Education

Interventions in landscapes of emergency

Natural disasters, environmental catastrophes, conflict and social upheaval seem to be becoming permanent conditions. The role of design and planning becomes all the more challenging in such sensitive contexts.

Gabriella Trovato, assistant professor of landscape architecture at the American University of Beirut, and SueAnne Ware, head of the School of Architecture and Built Environment at the University of Newcastle, Australia, shared their experiences working as landscape architects in disaster situations. The chair of TU Delft landscape architecture invited them to speak on April 19 at the architecture faculty as part of the ‘How Do You Landscape?’ series of lectures, films and events.

Trovato presented a demanding landscape design process addressing the needs of displaced Syrian refugees in Lebanon. They live in fragmented informal settlements as precarious communities in poor areas. “They are an example of marginalisation in already marginalised areas,” she said. “They are isolated and not allowed to form a sense of place.” With her students, she ran an operative workshop at a settlement in the Bekaa valley to come up with a low budget, fast track process to cater to some of the community’s public space needs.

“We wanted to do something for them, in a participatory process and re-examine our own role as landscape architects,” she said. A children’s playground, a new path and a water garden were the short lived results. Trovato’s team was shocked when the settlement land owner trashed their work and claimed the materials to maintain control over the migrants. “But we empowered them to control their public space and sowed a sense of community in the settlement,” she said. Trovato believes working with groups of settlements would be more resilient in future.
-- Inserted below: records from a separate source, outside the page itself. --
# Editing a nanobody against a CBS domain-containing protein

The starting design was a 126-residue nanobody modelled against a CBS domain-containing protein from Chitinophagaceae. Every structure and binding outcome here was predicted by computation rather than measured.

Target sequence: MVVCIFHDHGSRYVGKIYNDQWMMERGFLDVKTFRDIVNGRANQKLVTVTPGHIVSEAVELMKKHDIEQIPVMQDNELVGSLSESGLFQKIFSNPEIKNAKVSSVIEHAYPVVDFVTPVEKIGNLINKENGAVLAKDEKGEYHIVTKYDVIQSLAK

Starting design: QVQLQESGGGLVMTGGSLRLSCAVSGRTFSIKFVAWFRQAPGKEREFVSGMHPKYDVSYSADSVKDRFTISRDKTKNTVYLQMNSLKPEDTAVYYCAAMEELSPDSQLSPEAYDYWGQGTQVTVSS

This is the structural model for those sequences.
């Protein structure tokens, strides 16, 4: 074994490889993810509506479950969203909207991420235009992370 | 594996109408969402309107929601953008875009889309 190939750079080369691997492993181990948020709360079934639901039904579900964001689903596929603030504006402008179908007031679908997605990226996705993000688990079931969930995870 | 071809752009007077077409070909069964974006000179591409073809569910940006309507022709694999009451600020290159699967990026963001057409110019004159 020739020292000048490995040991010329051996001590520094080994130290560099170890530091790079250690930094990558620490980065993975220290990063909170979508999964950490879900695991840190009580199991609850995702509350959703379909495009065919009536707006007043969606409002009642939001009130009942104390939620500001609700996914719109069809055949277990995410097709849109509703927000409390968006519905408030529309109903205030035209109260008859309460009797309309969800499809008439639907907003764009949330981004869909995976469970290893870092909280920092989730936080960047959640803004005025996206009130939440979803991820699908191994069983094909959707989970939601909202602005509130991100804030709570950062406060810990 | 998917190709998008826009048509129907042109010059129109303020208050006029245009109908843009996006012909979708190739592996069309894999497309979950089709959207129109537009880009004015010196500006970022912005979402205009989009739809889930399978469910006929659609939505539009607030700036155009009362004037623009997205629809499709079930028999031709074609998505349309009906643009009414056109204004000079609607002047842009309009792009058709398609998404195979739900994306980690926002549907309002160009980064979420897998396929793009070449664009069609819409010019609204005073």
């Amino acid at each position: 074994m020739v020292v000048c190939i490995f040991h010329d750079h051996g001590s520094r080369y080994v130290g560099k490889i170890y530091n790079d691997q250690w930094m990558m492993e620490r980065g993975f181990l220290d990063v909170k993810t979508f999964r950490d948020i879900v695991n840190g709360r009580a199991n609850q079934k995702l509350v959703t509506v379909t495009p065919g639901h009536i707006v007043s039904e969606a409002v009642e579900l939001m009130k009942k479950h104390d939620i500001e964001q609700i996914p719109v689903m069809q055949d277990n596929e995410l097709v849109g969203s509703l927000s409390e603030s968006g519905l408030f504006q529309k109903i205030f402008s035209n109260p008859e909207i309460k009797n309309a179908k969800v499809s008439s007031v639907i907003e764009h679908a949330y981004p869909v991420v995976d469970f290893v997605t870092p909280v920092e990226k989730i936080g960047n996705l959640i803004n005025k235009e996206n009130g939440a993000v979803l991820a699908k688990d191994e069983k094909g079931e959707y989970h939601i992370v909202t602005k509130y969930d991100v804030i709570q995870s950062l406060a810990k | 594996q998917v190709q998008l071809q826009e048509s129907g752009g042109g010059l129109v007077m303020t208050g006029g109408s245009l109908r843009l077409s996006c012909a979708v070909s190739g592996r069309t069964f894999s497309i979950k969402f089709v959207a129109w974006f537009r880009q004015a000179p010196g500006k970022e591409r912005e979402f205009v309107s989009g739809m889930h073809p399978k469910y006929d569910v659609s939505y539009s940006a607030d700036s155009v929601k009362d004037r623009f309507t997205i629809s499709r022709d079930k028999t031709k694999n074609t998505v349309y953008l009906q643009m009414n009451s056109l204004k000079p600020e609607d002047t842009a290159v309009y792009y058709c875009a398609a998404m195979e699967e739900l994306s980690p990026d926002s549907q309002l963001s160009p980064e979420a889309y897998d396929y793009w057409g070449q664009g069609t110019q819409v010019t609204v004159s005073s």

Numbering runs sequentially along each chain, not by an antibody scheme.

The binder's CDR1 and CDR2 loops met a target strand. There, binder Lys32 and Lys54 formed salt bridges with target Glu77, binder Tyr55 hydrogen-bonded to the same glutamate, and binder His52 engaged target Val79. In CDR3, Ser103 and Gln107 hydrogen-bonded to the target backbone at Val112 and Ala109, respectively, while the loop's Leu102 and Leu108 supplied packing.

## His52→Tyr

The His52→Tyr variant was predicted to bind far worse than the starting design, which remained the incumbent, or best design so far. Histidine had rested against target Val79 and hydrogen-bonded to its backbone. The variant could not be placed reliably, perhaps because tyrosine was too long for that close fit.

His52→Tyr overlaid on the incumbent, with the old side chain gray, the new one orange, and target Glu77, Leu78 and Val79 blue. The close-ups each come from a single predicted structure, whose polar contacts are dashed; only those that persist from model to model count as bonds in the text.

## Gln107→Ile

Ware presented two memorial projects for catastrophic events where trauma and raw emotions were still present in the communities. The SIEV X memorial (suspect illegal entry vehicle 10) at Weston Park, Canberra, marked the sinking of a fishing boat full of refugees trying to reach Australia in October 2001 resulting in 353 deaths, mostly women and children. The winning concept of a student competition, its decorated poles represent the lives lost. Only given permission to erect for one day and then later six weeks, Ware described the struggle to get recognition for the plight of refugees and a permanent permit on the politically charged site near the seat of government.

Her design to commemorate the victims of the devastating Black Saturday bush fires of February 7, 2009, in Victoria, Australia, which claimed 173 lives, was a delicate negotiation in a changing context as the community dealt with its loss. “We began just talking to people, listening to them fight and cry,” she said. “And we urged the authorities to relax their rules, allowing people to place their own markers, flowers and plaques.”